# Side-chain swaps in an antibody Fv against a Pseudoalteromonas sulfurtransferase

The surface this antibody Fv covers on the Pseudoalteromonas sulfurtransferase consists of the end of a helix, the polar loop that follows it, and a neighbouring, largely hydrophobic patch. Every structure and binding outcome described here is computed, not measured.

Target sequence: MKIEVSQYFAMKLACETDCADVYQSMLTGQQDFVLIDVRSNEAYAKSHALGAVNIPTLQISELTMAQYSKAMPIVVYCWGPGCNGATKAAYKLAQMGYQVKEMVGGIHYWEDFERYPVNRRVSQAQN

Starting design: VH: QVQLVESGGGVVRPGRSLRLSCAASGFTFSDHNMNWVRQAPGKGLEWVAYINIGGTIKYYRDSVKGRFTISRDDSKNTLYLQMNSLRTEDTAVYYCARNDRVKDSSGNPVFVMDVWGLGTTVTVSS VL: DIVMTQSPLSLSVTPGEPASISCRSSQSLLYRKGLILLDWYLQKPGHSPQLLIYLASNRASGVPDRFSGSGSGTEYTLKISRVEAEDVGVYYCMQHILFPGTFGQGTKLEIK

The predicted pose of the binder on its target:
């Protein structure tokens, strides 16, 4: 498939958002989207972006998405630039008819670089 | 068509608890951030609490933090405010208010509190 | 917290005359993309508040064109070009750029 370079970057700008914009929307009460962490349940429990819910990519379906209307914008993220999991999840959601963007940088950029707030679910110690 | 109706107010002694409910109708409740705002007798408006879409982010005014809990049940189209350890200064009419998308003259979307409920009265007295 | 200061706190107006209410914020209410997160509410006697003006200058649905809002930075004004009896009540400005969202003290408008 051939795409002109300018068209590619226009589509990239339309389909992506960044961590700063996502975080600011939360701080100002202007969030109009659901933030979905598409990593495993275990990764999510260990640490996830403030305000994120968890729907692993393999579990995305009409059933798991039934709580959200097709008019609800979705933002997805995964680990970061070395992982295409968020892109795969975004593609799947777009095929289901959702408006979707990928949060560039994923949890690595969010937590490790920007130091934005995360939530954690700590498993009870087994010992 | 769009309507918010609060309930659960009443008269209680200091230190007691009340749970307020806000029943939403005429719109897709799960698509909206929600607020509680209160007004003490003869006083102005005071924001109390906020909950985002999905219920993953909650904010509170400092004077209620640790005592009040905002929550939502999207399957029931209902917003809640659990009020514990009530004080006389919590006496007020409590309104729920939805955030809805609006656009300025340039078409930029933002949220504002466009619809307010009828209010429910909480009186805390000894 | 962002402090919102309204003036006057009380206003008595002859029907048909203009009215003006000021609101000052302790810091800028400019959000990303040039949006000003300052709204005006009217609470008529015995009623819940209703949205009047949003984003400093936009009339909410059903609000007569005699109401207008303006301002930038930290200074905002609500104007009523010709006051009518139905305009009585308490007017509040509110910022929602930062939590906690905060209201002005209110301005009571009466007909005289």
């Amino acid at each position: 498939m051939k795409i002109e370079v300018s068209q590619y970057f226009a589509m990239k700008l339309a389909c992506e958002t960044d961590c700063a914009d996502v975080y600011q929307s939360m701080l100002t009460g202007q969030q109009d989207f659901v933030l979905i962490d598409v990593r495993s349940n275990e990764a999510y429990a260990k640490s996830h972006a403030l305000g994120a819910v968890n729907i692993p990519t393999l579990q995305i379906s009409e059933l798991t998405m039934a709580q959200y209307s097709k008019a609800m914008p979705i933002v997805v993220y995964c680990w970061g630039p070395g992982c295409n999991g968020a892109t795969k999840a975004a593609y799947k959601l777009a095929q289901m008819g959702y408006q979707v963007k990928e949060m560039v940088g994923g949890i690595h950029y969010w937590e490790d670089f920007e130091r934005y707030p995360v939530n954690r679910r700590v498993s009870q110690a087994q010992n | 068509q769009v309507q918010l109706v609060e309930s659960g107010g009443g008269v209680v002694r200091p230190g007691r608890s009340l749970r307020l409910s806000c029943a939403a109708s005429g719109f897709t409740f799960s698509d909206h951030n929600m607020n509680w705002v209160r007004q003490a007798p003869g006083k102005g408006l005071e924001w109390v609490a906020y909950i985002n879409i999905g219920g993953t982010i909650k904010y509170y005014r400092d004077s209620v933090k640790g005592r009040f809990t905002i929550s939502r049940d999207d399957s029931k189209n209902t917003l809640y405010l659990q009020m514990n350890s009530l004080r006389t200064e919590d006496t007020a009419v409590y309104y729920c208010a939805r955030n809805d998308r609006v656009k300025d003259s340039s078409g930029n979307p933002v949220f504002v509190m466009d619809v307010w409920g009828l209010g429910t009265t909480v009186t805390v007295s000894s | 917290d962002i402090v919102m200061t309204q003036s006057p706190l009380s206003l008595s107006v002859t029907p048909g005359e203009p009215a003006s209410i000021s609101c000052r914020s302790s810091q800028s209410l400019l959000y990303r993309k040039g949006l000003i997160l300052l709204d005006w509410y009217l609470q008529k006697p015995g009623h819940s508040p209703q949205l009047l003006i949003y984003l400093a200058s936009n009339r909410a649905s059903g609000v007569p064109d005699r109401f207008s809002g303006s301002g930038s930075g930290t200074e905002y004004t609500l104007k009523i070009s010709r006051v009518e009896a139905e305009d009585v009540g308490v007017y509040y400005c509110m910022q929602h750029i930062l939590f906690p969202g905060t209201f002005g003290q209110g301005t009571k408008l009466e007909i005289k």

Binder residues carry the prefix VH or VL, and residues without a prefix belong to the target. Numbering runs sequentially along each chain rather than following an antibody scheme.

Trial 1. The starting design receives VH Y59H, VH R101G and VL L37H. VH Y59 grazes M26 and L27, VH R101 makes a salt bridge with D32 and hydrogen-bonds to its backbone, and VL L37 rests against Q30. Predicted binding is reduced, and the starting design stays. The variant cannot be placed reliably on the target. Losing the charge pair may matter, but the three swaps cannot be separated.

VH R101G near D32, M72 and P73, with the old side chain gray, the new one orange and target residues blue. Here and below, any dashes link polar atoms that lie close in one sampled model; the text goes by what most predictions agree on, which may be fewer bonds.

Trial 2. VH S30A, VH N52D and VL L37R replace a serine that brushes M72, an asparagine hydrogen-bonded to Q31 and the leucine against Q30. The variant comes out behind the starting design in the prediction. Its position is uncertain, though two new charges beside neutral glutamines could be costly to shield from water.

________________________________________

▸ Requirement:
Reproduce the data above in full. Leave nothing out.

▸ Solution:
# Side-chain swaps in an antibody Fv against a Pseudoalteromonas sulfurtransferase

The surface this antibody Fv covers on the Pseudoalteromonas sulfurtransferase consists of the end of a helix, the polar loop that follows it, and a neighbouring, largely hydrophobic patch. Every structure and binding outcome described here is computed, not measured.

Target sequence: MKIEVSQYFAMKLACETDCADVYQSMLTGQQDFVLIDVRSNEAYAKSHALGAVNIPTLQISELTMAQYSKAMPIVVYCWGPGCNGATKAAYKLAQMGYQVKEMVGGIHYWEDFERYPVNRRVSQAQN

Starting design: VH: QVQLVESGGGVVRPGRSLRLSCAASGFTFSDHNMNWVRQAPGKGLEWVAYINIGGTIKYYRDSVKGRFTISRDDSKNTLYLQMNSLRTEDTAVYYCARNDRVKDSSGNPVFVMDVWGLGTTVTVSS VL: DIVMTQSPLSLSVTPGEPASISCRSSQSLLYRKGLILLDWYLQKPGHSPQLLIYLASNRASGVPDRFSGSGSGTEYTLKISRVEAEDVGVYYCMQHILFPGTFGQGTKLEIK

The predicted pose of the binder on its target:
């Protein structure tokens, strides 16, 4: 498939958002989207972006998405630039008819670089 | 068509608890951030609490933090405010208010509190 | 917290005359993309508040064109070009750029 370079970057700008914009929307009460962490349940429990819910990519379906209307914008993220999991999840959601963007940088950029707030679910110690 | 109706107010002694409910109708409740705002007798408006879409982010005014809990049940189209350890200064009419998308003259979307409920009265007295 | 200061706190107006209410914020209410997160509410006697003006200058649905809002930075004004009896009540400005969202003290408008 051939795409002109300018068209590619226009589509990239339309389909992506960044961590700063996502975080600011939360701080100002202007969030109009659901933030979905598409990593495993275990990764999510260990640490996830403030305000994120968890729907692993393999579990995305009409059933798991039934709580959200097709008019609800979705933002997805995964680990970061070395992982295409968020892109795969975004593609799947777009095929289901959702408006979707990928949060560039994923949890690595969010937590490790920007130091934005995360939530954690700590498993009870087994010992 | 769009309507918010609060309930659960009443008269209680200091230190007691009340749970307020806000029943939403005429719109897709799960698509909206929600607020509680209160007004003490003869006083102005005071924001109390906020909950985002999905219920993953909650904010509170400092004077209620640790005592009040905002929550939502999207399957029931209902917003809640659990009020514990009530004080006389919590006496007020409590309104729920939805955030809805609006656009300025340039078409930029933002949220504002466009619809307010009828209010429910909480009186805390000894 | 962002402090919102309204003036006057009380206003008595002859029907048909203009009215003006000021609101000052302790810091800028400019959000990303040039949006000003300052709204005006009217609470008529015995009623819940209703949205009047949003984003400093936009009339909410059903609000007569005699109401207008303006301002930038930290200074905002609500104007009523010709006051009518139905305009009585308490007017509040509110910022929602930062939590906690905060209201002005209110301005009571009466007909005289």
């Amino acid at each position: 498939m051939k795409i002109e370079v300018s068209q590619y970057f226009a589509m990239k700008l339309a389909c992506e958002t960044d961590c700063a914009d996502v975080y600011q929307s939360m701080l100002t009460g202007q969030q109009d989207f659901v933030l979905i962490d598409v990593r495993s349940n275990e990764a999510y429990a260990k640490s996830h972006a403030l305000g994120a819910v968890n729907i692993p990519t393999l579990q995305i379906s009409e059933l798991t998405m039934a709580q959200y209307s097709k008019a609800m914008p979705i933002v997805v993220y995964c680990w970061g630039p070395g992982c295409n999991g968020a892109t795969k999840a975004a593609y799947k959601l777009a095929q289901m008819g959702y408006q979707v963007k990928e949060m560039v940088g994923g949890i690595h950029y969010w937590e490790d670089f920007e130091r934005y707030p995360v939530n954690r679910r700590v498993s009870q110690a087994q010992n | 068509q769009v309507q918010l109706v609060e309930s659960g107010g009443g008269v209680v002694r200091p230190g007691r608890s009340l749970r307020l409910s806000c029943a939403a109708s005429g719109f897709t409740f799960s698509d909206h951030n929600m607020n509680w705002v209160r007004q003490a007798p003869g006083k102005g408006l005071e924001w109390v609490a906020y909950i985002n879409i999905g219920g993953t982010i909650k904010y509170y005014r400092d004077s209620v933090k640790g005592r009040f809990t905002i929550s939502r049940d999207d399957s029931k189209n209902t917003l809640y405010l659990q009020m514990n350890s009530l004080r006389t200064e919590d006496t007020a009419v409590y309104y729920c208010a939805r955030n809805d998308r609006v656009k300025d003259s340039s078409g930029n979307p933002v949220f504002v509190m466009d619809v307010w409920g009828l209010g429910t009265t909480v009186t805390v007295s000894s | 917290d962002i402090v919102m200061t309204q003036s006057p706190l009380s206003l008595s107006v002859t029907p048909g005359e203009p009215a003006s209410i000021s609101c000052r914020s302790s810091q800028s209410l400019l959000y990303r993309k040039g949006l000003i997160l300052l709204d005006w509410y009217l609470q008529k006697p015995g009623h819940s508040p209703q949205l009047l003006i949003y984003l400093a200058s936009n009339r909410a649905s059903g609000v007569p064109d005699r109401f207008s809002g303006s301002g930038s930075g930290t200074e905002y004004t609500l104007k009523i070009s010709r006051v009518e009896a139905e305009d009585v009540g308490v007017y509040y400005c509110m910022q929602h750029i930062l939590f906690p969202g905060t209201f002005g003290q209110g301005t009571k408008l009466e007909i005289k």

Binder residues carry the prefix VH or VL, and residues without a prefix belong to the target. Numbering runs sequentially along each chain rather than following an antibody scheme.

Trial 1. The starting design receives VH Y59H, VH R101G and VL L37H. VH Y59 grazes M26 and L27, VH R101 makes a salt bridge with D32 and hydrogen-bonds to its backbone, and VL L37 rests against Q30. Predicted binding is reduced, and the starting design stays. The variant cannot be placed reliably on the target. Losing the charge pair may matter, but the three swaps cannot be separated.

VH R101G near D32, M72 and P73, with the old side chain gray, the new one orange and target residues blue. Here and below, any dashes link polar atoms that lie close in one sampled model; the text goes by what most predictions agree on, which may be fewer bonds.

Trial 2. VH S30A, VH N52D and VL L37R replace a serine that brushes M72, an asparagine hydrogen-bonded to Q31 and the leucine against Q30. The variant comes out behind the starting design in the prediction. Its position is uncertain, though two new charges beside neutral glutamines could be costly to shield from water.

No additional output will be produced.